Terlebih dahulu, si penyaji teh akan membersihkan chawan dengan air panas dengan cara menuangkan air ke dalamnya dan memutar-mutarkan chawan itu beberapa kali. Air di dalam chawan itu kemudian dibuang ke dalam sebuah mangkuk yang disebut kenshui. Setelah chawan bersih, si penyaji akan mengambil sejumput teh hijau di dalam natsume, menggunakan chasaku. Sebelumnya, chasaku akan dibersihkan dengan selembar kain sutera bernama fukusa, yang dilipat dengan teknik tertentu.
Sambil tetap duduk bersimpuh, si penyaji segera menuangkan air panas secukupnya, lalu mengaduk teh itu dengan chasen, yang berbentuk seperti sapu kecil. Teh telah siap. Sebelum menyajikan teh, si penyaji akan menyilakan tamu menyantap kue kecil yang dibungkus seperti permen, bernama uchigasi. Uchigasi ini rasanya manis. Rasa manis dari uchigasi akan mengimbangi rasa pahit dari teh hijau.
Setelah itu, teh akan dihidangkan di hadapan tamu, sambil mengucapkan “Dozo omeshiagari kudasai” ‘silakan minum’. Tamu biasanya akan menjawab “Cho dai shimas” ‘selamat minum’.
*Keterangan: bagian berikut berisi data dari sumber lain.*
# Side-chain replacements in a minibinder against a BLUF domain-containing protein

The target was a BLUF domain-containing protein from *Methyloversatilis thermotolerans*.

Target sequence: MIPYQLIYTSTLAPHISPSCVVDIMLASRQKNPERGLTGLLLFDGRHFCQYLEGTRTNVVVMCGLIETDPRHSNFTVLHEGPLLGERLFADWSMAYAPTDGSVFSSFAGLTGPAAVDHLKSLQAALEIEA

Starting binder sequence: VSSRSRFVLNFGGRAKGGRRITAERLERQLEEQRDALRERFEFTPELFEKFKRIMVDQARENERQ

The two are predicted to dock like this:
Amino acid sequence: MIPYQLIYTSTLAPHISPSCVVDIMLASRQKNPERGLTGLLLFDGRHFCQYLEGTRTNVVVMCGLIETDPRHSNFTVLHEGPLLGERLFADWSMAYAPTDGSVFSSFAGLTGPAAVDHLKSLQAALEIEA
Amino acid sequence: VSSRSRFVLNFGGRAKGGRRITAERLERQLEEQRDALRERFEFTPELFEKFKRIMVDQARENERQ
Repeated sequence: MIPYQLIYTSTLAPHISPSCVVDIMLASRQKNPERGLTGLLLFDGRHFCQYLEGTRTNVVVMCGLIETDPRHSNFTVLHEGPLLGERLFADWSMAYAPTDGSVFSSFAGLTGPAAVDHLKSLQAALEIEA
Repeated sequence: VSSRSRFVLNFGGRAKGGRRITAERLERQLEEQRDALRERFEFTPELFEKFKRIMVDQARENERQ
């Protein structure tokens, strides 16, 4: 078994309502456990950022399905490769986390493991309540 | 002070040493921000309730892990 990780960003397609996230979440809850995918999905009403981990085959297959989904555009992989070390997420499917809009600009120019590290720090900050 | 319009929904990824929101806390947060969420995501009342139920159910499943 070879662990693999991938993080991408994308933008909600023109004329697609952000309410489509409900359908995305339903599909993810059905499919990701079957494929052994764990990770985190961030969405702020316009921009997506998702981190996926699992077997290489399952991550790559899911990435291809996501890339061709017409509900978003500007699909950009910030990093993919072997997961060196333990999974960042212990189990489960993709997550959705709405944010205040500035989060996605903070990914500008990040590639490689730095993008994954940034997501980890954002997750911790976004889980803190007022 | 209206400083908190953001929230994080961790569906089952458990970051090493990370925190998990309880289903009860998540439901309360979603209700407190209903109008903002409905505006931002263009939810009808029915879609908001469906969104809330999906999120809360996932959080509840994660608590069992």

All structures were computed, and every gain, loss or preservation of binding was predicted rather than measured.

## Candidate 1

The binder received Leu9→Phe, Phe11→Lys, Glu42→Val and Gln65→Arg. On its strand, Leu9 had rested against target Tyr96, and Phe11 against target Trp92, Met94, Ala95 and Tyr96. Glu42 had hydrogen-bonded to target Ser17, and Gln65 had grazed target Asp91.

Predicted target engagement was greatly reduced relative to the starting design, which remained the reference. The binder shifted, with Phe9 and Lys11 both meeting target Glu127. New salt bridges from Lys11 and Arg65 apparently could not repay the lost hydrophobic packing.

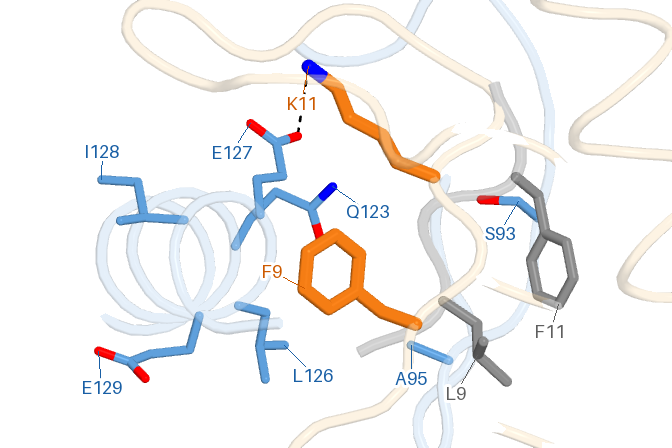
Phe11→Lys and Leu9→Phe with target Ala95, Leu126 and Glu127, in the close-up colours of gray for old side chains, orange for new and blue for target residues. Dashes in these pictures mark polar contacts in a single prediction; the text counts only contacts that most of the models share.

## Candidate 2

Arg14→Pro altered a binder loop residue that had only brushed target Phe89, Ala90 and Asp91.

Tak hanya cara membuatnya yang khusus. Cara meminum pun, tidak sembarangan. Seseorang bisa dianggap tidak sopan bila minum tehnya tanpa cara yang khusus juga. Sembari duduk bersimpuh, si tamu akan mengambil dengan hati-hati chawan yang telah berisi teh hangat itu, meletakkannya di atas tangan kiri, dan memegangnya dengan tangan kanan. Chawan itu diputar searah jarum jam sebanyak tiga kali dengan tangan kanan. Setelah itu, teh di dalamnya harus dihabiskan dalam tiga tegukan. Setelah habis, bibir chawan dibersihkan dengan cara mengusapnya dengan jari telunjuk ke arah kanan. Tamu bisa membersihkan tangannya dengan kaishi, dan kembali meletakkan chawan yang telah kosong di hadapannya. Si penyaji akan bertanya, “Ofuku kage wa ikaga desuka?” ‘bagaimana rasanya?’, dan akan dijawab, ”Kekko na ofuku kage desu” ‘enak sekali’. Upacara minum teh pun, selesai.
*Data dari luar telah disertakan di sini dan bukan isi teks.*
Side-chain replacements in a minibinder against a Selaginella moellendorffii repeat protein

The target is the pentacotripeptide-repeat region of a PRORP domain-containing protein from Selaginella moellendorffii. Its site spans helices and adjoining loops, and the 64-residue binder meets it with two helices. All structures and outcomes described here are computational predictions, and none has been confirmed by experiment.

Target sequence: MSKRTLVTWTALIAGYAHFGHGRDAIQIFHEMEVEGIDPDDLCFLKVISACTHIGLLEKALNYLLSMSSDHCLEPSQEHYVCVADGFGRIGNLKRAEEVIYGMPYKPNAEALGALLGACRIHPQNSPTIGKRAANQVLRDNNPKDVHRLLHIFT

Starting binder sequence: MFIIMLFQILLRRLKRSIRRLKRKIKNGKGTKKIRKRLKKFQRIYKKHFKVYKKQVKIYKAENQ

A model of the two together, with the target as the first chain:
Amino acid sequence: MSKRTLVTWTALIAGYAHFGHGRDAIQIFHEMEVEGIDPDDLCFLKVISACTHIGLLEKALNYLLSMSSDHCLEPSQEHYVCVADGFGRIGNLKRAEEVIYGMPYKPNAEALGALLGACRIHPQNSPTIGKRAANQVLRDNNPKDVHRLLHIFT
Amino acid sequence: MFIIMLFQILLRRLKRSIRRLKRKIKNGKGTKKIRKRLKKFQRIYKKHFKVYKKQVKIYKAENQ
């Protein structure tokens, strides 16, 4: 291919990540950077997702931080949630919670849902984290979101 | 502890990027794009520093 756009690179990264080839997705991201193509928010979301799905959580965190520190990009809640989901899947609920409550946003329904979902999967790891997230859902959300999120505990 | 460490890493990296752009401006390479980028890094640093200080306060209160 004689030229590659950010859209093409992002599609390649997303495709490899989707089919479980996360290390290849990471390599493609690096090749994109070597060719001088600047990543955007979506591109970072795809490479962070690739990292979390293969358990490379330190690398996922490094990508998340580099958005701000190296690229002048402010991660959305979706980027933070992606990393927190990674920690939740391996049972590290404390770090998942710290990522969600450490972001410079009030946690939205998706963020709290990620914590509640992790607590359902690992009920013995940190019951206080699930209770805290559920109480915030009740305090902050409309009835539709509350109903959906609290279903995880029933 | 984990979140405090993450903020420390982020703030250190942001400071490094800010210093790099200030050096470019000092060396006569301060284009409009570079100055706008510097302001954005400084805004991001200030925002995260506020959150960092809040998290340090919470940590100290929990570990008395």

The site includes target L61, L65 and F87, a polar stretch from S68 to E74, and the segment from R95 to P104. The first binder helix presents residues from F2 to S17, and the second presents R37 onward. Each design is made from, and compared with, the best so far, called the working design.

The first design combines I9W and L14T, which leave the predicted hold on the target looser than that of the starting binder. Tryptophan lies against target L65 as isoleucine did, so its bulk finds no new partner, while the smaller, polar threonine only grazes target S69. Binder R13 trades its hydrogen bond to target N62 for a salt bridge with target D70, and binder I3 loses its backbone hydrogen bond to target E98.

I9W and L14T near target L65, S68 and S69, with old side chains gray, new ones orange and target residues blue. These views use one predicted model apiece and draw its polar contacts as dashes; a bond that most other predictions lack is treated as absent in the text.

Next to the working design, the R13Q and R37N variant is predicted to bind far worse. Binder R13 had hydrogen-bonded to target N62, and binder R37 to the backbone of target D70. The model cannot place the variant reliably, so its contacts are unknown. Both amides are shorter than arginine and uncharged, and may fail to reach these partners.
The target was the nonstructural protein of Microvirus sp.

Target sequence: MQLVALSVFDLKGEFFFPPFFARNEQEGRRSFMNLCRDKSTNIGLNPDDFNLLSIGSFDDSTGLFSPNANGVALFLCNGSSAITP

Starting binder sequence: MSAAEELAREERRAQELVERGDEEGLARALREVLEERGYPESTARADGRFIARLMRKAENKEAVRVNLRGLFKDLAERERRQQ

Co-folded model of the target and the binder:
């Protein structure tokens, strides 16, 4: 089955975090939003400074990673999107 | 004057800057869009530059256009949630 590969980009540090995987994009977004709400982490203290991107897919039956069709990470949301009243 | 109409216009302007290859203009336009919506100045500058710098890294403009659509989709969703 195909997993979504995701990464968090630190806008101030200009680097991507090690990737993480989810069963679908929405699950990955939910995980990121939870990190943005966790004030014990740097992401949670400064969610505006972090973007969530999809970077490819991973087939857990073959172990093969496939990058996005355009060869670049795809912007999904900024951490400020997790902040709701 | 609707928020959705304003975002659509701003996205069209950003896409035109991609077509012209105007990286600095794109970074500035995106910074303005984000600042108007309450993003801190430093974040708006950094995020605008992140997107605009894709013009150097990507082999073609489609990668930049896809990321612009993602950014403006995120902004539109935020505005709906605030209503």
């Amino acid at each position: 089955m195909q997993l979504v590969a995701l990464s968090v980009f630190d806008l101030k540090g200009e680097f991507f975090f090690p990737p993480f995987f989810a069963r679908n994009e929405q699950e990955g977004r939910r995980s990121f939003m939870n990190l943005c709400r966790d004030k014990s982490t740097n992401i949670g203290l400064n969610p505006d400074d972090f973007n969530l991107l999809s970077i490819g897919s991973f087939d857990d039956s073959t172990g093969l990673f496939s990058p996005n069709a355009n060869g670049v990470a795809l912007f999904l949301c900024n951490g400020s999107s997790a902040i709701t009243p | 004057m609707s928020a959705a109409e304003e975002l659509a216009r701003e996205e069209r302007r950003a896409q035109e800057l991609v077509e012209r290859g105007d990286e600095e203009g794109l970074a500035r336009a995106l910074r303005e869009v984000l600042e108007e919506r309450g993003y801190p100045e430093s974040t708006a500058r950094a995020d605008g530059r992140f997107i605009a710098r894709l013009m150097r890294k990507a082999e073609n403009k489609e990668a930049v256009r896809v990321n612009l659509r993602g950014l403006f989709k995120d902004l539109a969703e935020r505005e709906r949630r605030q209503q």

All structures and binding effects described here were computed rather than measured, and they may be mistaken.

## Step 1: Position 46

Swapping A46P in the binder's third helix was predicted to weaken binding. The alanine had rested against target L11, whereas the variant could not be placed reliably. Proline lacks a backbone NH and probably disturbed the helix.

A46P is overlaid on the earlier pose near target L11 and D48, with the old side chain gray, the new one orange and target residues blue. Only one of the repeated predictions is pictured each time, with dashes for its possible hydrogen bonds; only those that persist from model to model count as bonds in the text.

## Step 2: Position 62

Chanoyu adalah salah satu bentuk mengajarkan kesopanan dan tata krama dalam masyarakat Jepang. Pada zaman dahulu, Chanoyu hanya dilakukan di kalangan raja-raja dan keluarga bangsawan. Seiring dengan perkembangan zaman, Chanoyu dilaksanakan untuk acara-acara khusus seperti hari raya atau menyambut tamu penting.